> **Task item**
The whole listing is to be written out again exactly; the pictures are not.

> **Stored data**

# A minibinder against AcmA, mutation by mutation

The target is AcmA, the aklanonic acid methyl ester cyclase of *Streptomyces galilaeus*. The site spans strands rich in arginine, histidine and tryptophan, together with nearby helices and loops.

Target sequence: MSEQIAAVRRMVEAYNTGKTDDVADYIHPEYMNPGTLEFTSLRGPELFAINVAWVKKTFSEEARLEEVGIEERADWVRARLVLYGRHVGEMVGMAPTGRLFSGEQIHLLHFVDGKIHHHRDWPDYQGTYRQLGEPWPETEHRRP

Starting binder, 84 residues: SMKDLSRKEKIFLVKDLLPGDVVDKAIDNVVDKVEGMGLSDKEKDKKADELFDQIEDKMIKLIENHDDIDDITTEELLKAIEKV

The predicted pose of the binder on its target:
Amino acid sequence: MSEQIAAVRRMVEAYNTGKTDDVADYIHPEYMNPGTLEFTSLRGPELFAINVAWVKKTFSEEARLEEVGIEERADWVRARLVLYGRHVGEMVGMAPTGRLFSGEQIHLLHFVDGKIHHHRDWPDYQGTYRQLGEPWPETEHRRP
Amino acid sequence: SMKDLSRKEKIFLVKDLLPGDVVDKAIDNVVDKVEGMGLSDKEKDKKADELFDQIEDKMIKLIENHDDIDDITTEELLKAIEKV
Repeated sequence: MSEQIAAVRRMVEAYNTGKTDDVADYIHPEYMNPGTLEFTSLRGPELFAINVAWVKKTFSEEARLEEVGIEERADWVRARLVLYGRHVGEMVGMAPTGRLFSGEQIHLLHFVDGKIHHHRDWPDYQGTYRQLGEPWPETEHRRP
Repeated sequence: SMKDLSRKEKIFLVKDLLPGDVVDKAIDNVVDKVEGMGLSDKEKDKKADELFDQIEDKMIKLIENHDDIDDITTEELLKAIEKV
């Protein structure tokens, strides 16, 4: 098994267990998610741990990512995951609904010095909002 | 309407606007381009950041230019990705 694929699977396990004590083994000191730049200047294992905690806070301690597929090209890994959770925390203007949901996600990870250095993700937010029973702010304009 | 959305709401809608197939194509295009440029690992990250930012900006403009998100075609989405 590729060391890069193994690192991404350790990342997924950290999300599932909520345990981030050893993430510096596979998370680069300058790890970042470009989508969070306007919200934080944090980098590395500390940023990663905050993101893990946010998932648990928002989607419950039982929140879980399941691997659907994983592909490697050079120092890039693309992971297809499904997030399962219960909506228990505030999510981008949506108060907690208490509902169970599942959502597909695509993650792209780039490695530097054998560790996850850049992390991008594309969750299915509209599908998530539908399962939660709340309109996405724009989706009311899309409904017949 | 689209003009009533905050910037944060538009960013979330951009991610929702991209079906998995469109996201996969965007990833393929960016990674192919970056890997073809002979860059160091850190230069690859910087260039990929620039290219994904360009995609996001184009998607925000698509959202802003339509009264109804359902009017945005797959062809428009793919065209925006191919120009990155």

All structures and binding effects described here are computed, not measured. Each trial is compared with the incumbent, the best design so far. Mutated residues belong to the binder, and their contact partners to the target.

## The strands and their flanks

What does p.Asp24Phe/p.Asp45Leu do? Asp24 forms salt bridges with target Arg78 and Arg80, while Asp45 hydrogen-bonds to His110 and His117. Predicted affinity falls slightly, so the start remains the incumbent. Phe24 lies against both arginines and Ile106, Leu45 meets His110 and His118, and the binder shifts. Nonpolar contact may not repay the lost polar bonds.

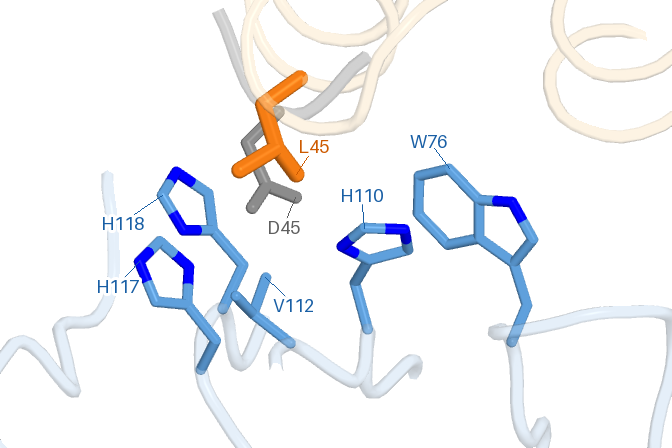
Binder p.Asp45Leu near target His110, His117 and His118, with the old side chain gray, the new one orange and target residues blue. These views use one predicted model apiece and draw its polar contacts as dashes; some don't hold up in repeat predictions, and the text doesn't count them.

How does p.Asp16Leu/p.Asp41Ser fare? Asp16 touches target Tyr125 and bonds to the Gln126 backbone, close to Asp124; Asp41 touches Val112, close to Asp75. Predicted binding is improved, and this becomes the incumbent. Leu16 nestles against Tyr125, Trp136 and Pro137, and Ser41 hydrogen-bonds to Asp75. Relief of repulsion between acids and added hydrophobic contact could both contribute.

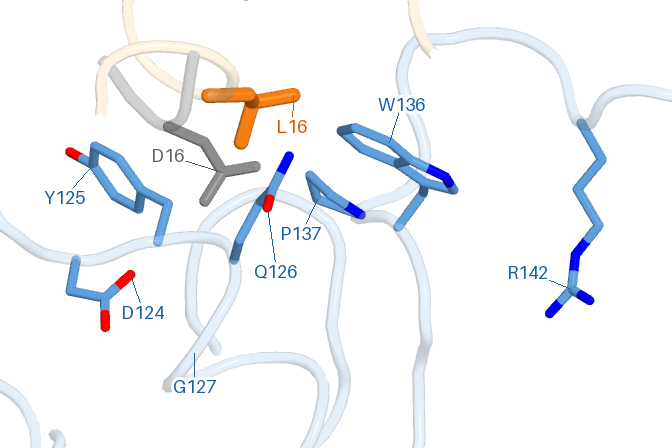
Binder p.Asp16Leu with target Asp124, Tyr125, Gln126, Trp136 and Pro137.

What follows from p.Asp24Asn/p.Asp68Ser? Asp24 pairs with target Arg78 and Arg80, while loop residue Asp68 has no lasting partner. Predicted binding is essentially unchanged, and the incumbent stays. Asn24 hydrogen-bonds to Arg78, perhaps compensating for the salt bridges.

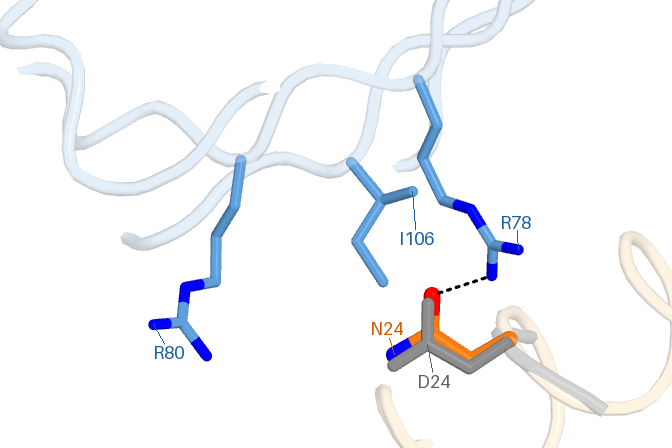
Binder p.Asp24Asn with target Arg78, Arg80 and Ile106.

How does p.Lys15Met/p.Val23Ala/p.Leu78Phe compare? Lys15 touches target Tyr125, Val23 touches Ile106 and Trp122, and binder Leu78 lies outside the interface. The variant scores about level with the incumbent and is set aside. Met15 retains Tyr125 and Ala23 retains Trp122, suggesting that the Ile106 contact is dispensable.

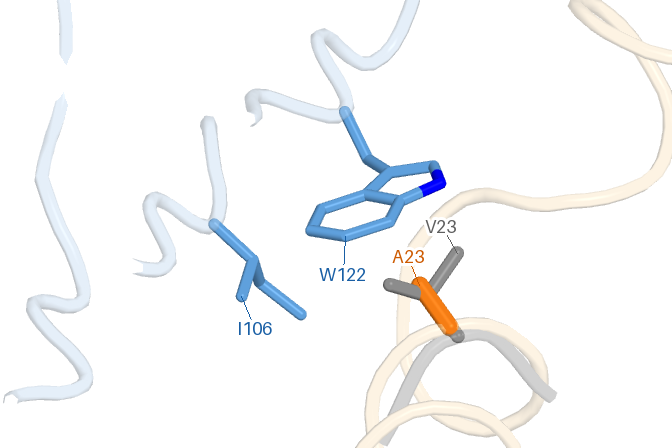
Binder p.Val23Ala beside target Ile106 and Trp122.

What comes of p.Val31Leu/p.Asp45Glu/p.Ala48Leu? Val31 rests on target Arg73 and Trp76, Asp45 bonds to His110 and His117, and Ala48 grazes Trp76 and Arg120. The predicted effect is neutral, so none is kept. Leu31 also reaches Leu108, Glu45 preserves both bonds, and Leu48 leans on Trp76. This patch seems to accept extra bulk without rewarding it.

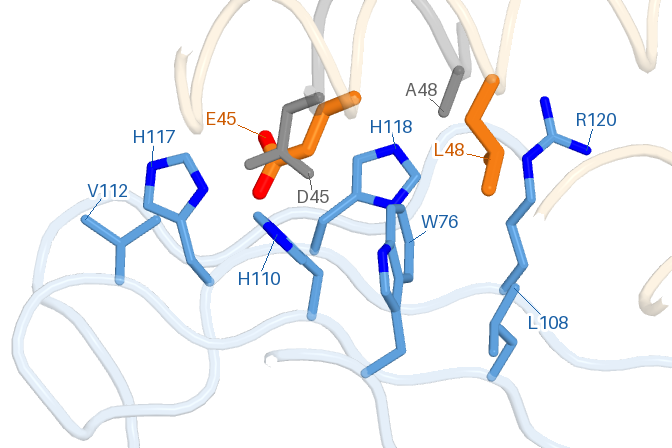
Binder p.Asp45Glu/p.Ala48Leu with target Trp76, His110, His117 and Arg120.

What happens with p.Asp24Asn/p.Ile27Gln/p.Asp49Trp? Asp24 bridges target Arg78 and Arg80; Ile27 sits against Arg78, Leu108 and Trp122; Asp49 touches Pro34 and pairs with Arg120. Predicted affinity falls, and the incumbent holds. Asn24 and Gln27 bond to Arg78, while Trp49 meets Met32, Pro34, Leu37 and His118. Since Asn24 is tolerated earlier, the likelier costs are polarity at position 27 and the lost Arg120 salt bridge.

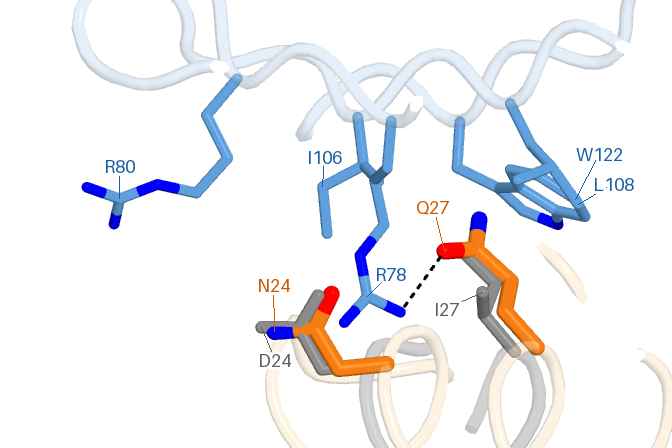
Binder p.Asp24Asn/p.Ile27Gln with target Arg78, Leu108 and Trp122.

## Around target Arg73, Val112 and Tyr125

> **Response area**
# A minibinder against AcmA, mutation by mutation

The target is AcmA, the aklanonic acid methyl ester cyclase of *Streptomyces galilaeus*. The site spans strands rich in arginine, histidine and tryptophan, together with nearby helices and loops.

Target sequence: MSEQIAAVRRMVEAYNTGKTDDVADYIHPEYMNPGTLEFTSLRGPELFAINVAWVKKTFSEEARLEEVGIEERADWVRARLVLYGRHVGEMVGMAPTGRLFSGEQIHLLHFVDGKIHHHRDWPDYQGTYRQLGEPWPETEHRRP

Starting binder, 84 residues: SMKDLSRKEKIFLVKDLLPGDVVDKAIDNVVDKVEGMGLSDKEKDKKADELFDQIEDKMIKLIENHDDIDDITTEELLKAIEKV

The predicted pose of the binder on its target:
Amino acid sequence: MSEQIAAVRRMVEAYNTGKTDDVADYIHPEYMNPGTLEFTSLRGPELFAINVAWVKKTFSEEARLEEVGIEERADWVRARLVLYGRHVGEMVGMAPTGRLFSGEQIHLLHFVDGKIHHHRDWPDYQGTYRQLGEPWPETEHRRP
Amino acid sequence: SMKDLSRKEKIFLVKDLLPGDVVDKAIDNVVDKVEGMGLSDKEKDKKADELFDQIEDKMIKLIENHDDIDDITTEELLKAIEKV
Repeated sequence: MSEQIAAVRRMVEAYNTGKTDDVADYIHPEYMNPGTLEFTSLRGPELFAINVAWVKKTFSEEARLEEVGIEERADWVRARLVLYGRHVGEMVGMAPTGRLFSGEQIHLLHFVDGKIHHHRDWPDYQGTYRQLGEPWPETEHRRP
Repeated sequence: SMKDLSRKEKIFLVKDLLPGDVVDKAIDNVVDKVEGMGLSDKEKDKKADELFDQIEDKMIKLIENHDDIDDITTEELLKAIEKV
């Protein structure tokens, strides 16, 4: 098994267990998610741990990512995951609904010095909002 | 309407606007381009950041230019990705 694929699977396990004590083994000191730049200047294992905690806070301690597929090209890994959770925390203007949901996600990870250095993700937010029973702010304009 | 959305709401809608197939194509295009440029690992990250930012900006403009998100075609989405 590729060391890069193994690192991404350790990342997924950290999300599932909520345990981030050893993430510096596979998370680069300058790890970042470009989508969070306007919200934080944090980098590395500390940023990663905050993101893990946010998932648990928002989607419950039982929140879980399941691997659907994983592909490697050079120092890039693309992971297809499904997030399962219960909506228990505030999510981008949506108060907690208490509902169970599942959502597909695509993650792209780039490695530097054998560790996850850049992390991008594309969750299915509209599908998530539908399962939660709340309109996405724009989706009311899309409904017949 | 689209003009009533905050910037944060538009960013979330951009991610929702991209079906998995469109996201996969965007990833393929960016990674192919970056890997073809002979860059160091850190230069690859910087260039990929620039290219994904360009995609996001184009998607925000698509959202802003339509009264109804359902009017945005797959062809428009793919065209925006191919120009990155």

All structures and binding effects described here are computed, not measured. Each trial is compared with the incumbent, the best design so far. Mutated residues belong to the binder, and their contact partners to the target.

## The strands and their flanks

What does p.Asp24Phe/p.Asp45Leu do? Asp24 forms salt bridges with target Arg78 and Arg80, while Asp45 hydrogen-bonds to His110 and His117. Predicted affinity falls slightly, so the start remains the incumbent. Phe24 lies against both arginines and Ile106, Leu45 meets His110 and His118, and the binder shifts. Nonpolar contact may not repay the lost polar bonds.

Binder p.Asp45Leu near target His110, His117 and His118, with the old side chain gray, the new one orange and target residues blue. These views use one predicted model apiece and draw its polar contacts as dashes; some don't hold up in repeat predictions, and the text doesn't count them.

How does p.Asp16Leu/p.Asp41Ser fare? Asp16 touches target Tyr125 and bonds to the Gln126 backbone, close to Asp124; Asp41 touches Val112, close to Asp75. Predicted binding is improved, and this becomes the incumbent. Leu16 nestles against Tyr125, Trp136 and Pro137, and Ser41 hydrogen-bonds to Asp75. Relief of repulsion between acids and added hydrophobic contact could both contribute.

Binder p.Asp16Leu with target Asp124, Tyr125, Gln126, Trp136 and Pro137.

What follows from p.Asp24Asn/p.Asp68Ser? Asp24 pairs with target Arg78 and Arg80, while loop residue Asp68 has no lasting partner. Predicted binding is essentially unchanged, and the incumbent stays. Asn24 hydrogen-bonds to Arg78, perhaps compensating for the salt bridges.

Binder p.Asp24Asn with target Arg78, Arg80 and Ile106.

How does p.Lys15Met/p.Val23Ala/p.Leu78Phe compare? Lys15 touches target Tyr125, Val23 touches Ile106 and Trp122, and binder Leu78 lies outside the interface. The variant scores about level with the incumbent and is set aside. Met15 retains Tyr125 and Ala23 retains Trp122, suggesting that the Ile106 contact is dispensable.

Binder p.Val23Ala beside target Ile106 and Trp122.

What comes of p.Val31Leu/p.Asp45Glu/p.Ala48Leu? Val31 rests on target Arg73 and Trp76, Asp45 bonds to His110 and His117, and Ala48 grazes Trp76 and Arg120. The predicted effect is neutral, so none is kept. Leu31 also reaches Leu108, Glu45 preserves both bonds, and Leu48 leans on Trp76. This patch seems to accept extra bulk without rewarding it.

Binder p.Asp45Glu/p.Ala48Leu with target Trp76, His110, His117 and Arg120.

What happens with p.Asp24Asn/p.Ile27Gln/p.Asp49Trp? Asp24 bridges target Arg78 and Arg80; Ile27 sits against Arg78, Leu108 and Trp122; Asp49 touches Pro34 and pairs with Arg120. Predicted affinity falls, and the incumbent holds. Asn24 and Gln27 bond to Arg78, while Trp49 meets Met32, Pro34, Leu37 and His118. Since Asn24 is tolerated earlier, the likelier costs are polarity at position 27 and the lost Arg120 salt bridge.

Binder p.Asp24Asn/p.Ile27Gln with target Arg78, Leu108 and Trp122.

## Around target Arg73, Val112 and Tyr125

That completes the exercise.